Measuring and Improving Management of Today's PKI - UMD - October 2016

PI(s): David Levin
Researchers: Frank Cangialosi (UMD, undergraduate)

PROJECT OVERVIEW

Authentication allows a user to know, when they go to a website, that they are truly communicating with whom they expect, and not an impersonator. This critical property is made possible with a set of cryptographic and networking protocols collectively referred to as a public key infrastructure (PKI). While online use of the PKI is mostly automated, there is a surprising amount of human intervention in management tasks that are crucial to its proper operation. This project studies the following questions: Are administrators doing what users of the Web need them to do in order to ensure security? And, how can we help facilitate or automate these tasks?

We are performing internet-wide measurements of how online certificates are actively being managed, including how quickly and thoroughly administrators revoke their certificates after a potential key compromise, and what role third-party hosting services play. In particular, we find that CDNs (content distribution networks)—which serve content for many of the most popular websites—appear to have access to content providers' private keys, violating the fundamental assumption of PKIs (i.e., no one shares their private keys).  We are performing the first widespread analyses of the extent to which websites are sharing their private keys, and exploring what impact this has on the management of the PKI and on users' privacy and security in general.

HARD PROBLEM(S) ADDRESSED

Metrics; Human Behavior.

ACCOMPLISHMENT HIGHLIGHTS

• We analyzed invalid certificates in the Web's PKI and have found that almost 88% of SSL/TLS certificates advertised over the past three years are invalid.  Because measurement studies of the HTTPS ecosystem generally focus only on valid certificates, this means that the vast majority of certificates available in the public Web had not been studied.  Through our analysis, we have demonstrated that despite their invalidity, much can be understood from invalid certificates, including the ability to track end-user devices by the certificates they give out.  We demonstrated that invalid SSL certificates allow us to uniquely track over 6.7M devices.  Taken together, our results open up a heretofore largely-ignored portion of the Internet to further study.
  
  During this past quarter, we investigated a discrepency between the datasets we use in this study, which reported dramatically different sets of hosts.  We concluded that this is largely due to blacklisting (either on behalf of the source or target of the measurements), and updated our analysis to account for this.  We are curating our analysis scripts and datasets to make them publicly available.

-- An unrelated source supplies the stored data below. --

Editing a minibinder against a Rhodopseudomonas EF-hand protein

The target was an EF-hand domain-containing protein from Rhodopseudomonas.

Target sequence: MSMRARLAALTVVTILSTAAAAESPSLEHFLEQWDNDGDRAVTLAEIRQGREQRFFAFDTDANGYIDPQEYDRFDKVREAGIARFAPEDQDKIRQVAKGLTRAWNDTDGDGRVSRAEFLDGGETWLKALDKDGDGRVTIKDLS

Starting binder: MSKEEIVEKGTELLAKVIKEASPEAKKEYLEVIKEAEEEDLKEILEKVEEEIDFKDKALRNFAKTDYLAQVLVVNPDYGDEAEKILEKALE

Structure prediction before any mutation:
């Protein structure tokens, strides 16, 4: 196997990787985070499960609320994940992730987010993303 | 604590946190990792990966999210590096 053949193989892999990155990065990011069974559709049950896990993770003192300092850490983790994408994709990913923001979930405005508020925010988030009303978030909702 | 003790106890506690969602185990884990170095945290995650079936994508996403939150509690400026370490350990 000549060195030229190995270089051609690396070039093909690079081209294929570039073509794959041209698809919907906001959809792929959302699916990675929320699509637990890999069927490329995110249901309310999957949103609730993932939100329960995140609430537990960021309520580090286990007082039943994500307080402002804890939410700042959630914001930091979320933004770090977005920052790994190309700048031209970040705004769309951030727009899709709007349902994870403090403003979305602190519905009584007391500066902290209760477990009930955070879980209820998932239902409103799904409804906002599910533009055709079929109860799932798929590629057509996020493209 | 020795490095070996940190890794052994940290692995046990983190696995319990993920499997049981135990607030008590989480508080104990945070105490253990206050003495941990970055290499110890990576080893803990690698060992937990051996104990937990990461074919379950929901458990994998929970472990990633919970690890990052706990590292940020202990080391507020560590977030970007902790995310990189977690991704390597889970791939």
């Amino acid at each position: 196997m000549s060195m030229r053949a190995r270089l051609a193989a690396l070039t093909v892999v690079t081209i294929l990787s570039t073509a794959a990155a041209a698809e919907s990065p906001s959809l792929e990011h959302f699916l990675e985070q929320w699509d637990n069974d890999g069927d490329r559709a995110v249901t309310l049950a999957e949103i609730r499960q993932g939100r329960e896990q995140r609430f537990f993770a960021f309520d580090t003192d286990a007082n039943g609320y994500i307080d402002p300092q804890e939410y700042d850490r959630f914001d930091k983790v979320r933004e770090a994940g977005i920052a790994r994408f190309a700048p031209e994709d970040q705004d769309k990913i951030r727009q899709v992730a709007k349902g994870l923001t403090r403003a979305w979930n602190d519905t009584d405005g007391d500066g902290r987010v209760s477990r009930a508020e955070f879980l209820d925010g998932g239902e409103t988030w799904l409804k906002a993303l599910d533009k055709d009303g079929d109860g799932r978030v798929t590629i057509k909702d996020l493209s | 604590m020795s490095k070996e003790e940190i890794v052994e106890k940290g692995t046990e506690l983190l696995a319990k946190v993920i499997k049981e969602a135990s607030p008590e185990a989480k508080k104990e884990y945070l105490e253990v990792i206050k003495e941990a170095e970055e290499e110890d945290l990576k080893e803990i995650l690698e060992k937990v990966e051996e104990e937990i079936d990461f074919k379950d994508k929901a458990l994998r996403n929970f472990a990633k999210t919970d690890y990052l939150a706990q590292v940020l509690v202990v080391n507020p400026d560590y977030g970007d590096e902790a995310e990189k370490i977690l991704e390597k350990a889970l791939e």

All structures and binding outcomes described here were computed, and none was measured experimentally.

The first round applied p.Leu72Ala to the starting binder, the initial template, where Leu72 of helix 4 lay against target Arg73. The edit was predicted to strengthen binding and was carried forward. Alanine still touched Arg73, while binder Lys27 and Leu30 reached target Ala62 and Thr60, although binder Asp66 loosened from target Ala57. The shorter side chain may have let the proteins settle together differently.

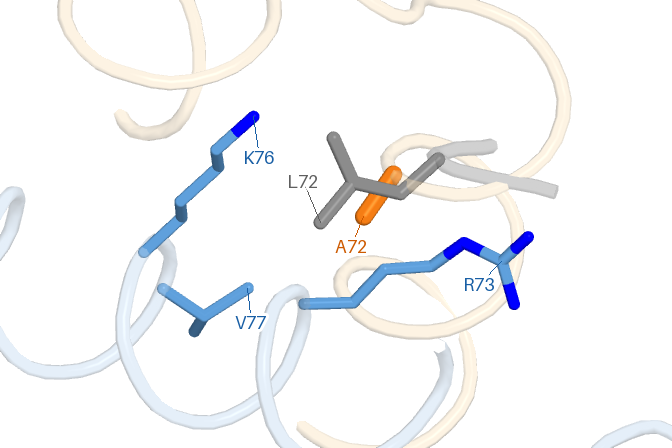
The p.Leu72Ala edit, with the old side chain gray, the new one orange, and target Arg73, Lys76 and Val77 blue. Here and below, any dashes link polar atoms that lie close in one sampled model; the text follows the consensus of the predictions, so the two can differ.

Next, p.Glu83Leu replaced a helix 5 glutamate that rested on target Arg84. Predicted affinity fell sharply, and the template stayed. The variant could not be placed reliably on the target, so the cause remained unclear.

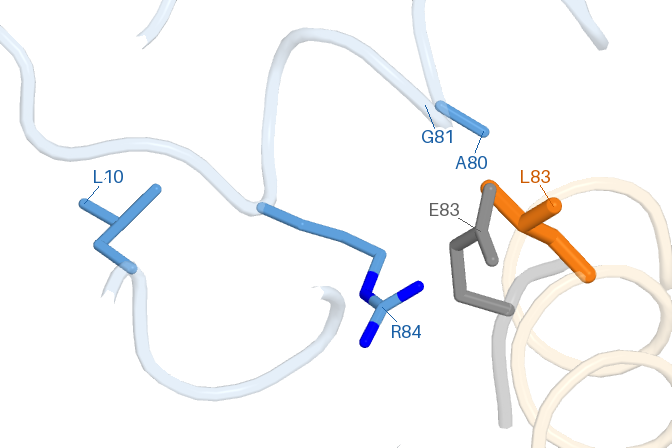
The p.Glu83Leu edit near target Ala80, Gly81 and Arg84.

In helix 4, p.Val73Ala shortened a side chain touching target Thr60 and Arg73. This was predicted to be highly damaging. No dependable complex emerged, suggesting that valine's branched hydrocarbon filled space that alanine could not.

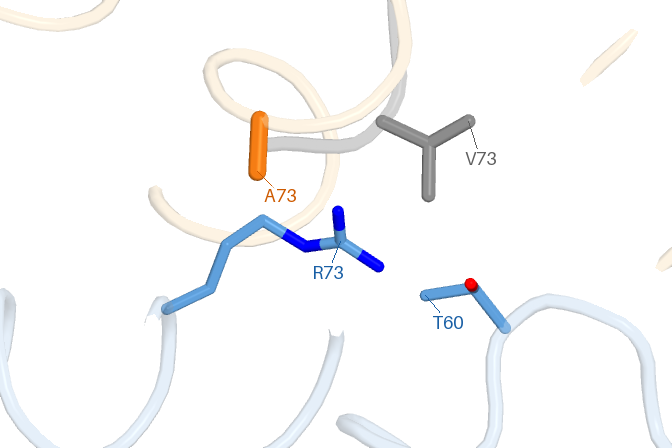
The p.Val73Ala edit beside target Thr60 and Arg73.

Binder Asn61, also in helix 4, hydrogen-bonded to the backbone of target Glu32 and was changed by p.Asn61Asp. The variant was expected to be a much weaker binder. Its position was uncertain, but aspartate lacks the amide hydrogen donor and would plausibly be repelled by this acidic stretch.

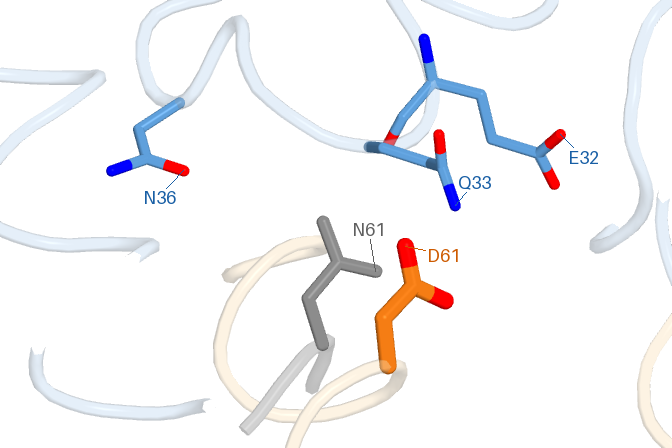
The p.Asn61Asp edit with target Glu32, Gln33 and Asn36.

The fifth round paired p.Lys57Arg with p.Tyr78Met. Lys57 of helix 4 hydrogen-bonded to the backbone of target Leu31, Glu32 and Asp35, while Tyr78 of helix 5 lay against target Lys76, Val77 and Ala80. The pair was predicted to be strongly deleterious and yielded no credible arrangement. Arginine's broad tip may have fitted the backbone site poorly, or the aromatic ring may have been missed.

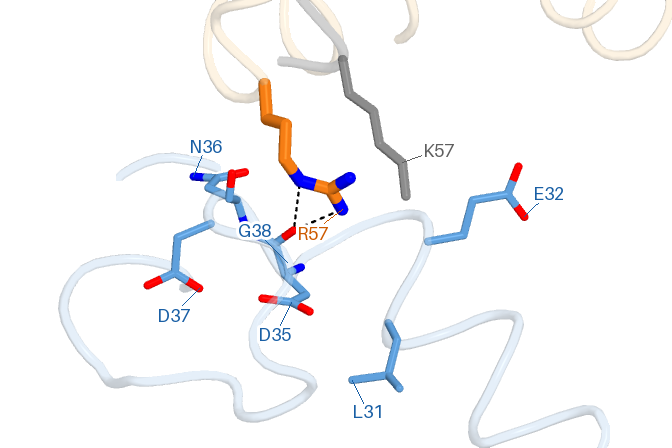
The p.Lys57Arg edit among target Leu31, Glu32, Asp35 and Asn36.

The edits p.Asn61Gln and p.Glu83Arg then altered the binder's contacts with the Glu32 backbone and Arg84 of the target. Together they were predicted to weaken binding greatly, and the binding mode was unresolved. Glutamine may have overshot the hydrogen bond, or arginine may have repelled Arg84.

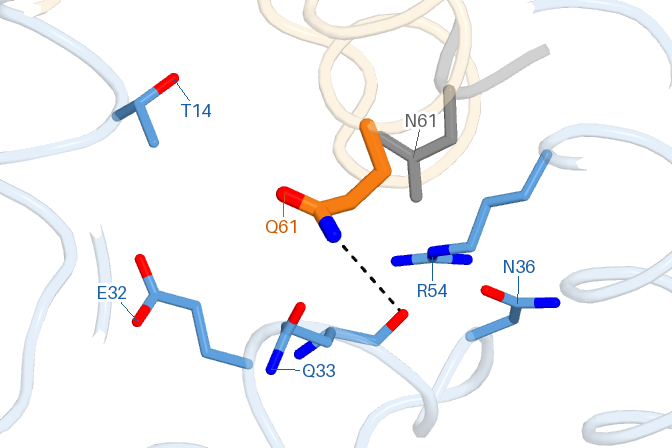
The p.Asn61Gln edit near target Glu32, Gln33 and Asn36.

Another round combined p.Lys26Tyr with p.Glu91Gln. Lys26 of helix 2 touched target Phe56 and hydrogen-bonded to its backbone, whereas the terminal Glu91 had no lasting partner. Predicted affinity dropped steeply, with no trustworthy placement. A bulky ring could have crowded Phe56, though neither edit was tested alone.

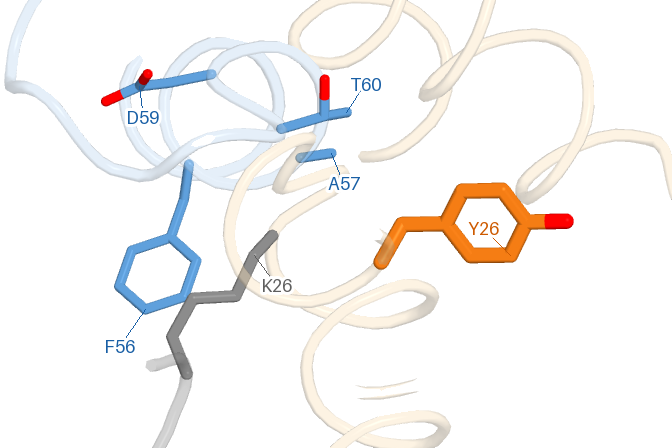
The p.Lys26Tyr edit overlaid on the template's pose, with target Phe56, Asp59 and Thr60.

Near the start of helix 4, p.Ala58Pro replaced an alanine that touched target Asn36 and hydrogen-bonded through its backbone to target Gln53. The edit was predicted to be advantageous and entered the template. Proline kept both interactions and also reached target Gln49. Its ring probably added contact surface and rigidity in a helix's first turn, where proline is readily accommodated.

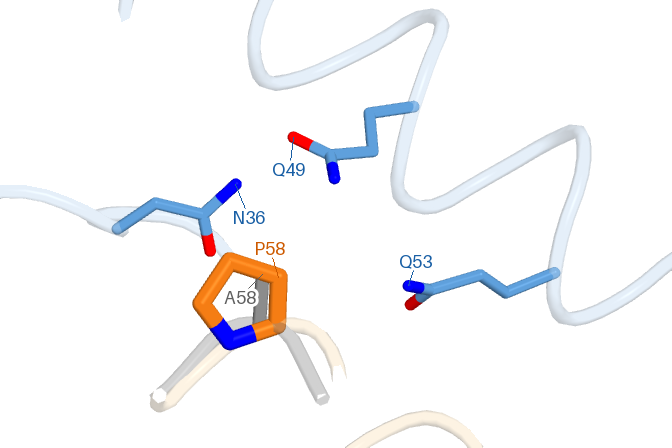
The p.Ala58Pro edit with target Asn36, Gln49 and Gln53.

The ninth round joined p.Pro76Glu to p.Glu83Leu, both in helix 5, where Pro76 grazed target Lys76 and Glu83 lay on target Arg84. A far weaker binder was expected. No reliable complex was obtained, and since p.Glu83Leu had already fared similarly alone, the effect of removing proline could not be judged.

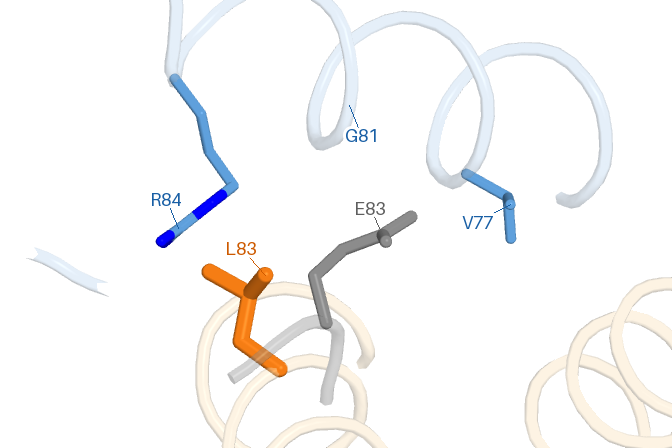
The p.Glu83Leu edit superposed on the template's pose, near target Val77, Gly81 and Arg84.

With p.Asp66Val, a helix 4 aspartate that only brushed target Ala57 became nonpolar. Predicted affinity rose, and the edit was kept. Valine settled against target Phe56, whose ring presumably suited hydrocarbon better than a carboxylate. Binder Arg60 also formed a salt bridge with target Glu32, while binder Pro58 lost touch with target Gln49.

  This work was accepted to the ACM Internet Measurement Conference (ACM IMC 2016).
   

• Key sharing is strictly forbidden (and typically assumed not to happen), but in reality, many websites—and the majority the most popular ones—are hosted at least in part by third parties such as content distribution networks (CDNs) or web hosting services.  Put simply: administrators of websites who deal with critically sensitive user data are giving their private keys to third parties.  Critically, this sharing of keys is undetectable by most users, and widely unknown even among researchers.  We performed a wide-scale measurement study of administrators' decisions regarding key sharing with third-party hosting services and the impact this sharing has on management.  We found widespread key sharing, outsourcing of key management, and that third-party providers are slightly more thorough (though slower) to react to key compromise
  
  During this past quarter, we refined our methods of determining who hosts a given certificate, and re-performed our analysis in light of these new methods.  This has resulted in an unprecedented dataset of (a) who hosts and who manages given certificates, (b) which domain names and Autonomous Systems are owned by the same companies.  We are finalizing our curating of this dataset to make it publicly available.
  
  This work was accepted to the ACM Conference on Computer and Communications Security (ACM CCS 2016).
   
• Browsers must periodically download revocation information from CAs, or else the efforts on behalf of website administrators would be wasted.  Unfortunately, browser developers are reluctant to do this, as it consumes bandwidth and potentially increases page load times.  We have developed techniques for more efficiently disseminating revocation information.  Our initial designs include probabilistic data structures known as Bloom filters that browsers can download and query to determine if a given certificate has been revoked.  One of the key concerns with Bloom filters is false positives, which in this case would correspond to a browser believing that a certificate has been revoked when in fact it has not (a fail-safe default, but also a potential source of inefficiency).  We have thus developed techniques for identifying false positives and disseminating those, as well.  We are also investigating group signature-based schemes that permit multiple CAs to their portion of a Bloom filter that aggregates all of the CAs' revocation information.  We have developed a Firefox plugin that implements our initial design.
   

COMMUNITY INTERACTION

This quarter, Levin presented the results to groups of graduate and undergraduate students at UMD, as well as students and faculty at several other U.S. universities.  Levin also presented results to international collaborators at the University of Jordan in Amman, Jordan.  Levin also presented these results (particularly those pertaining to key sharing) to CloudFlare, one of the largest CDNs to host HTTPS content.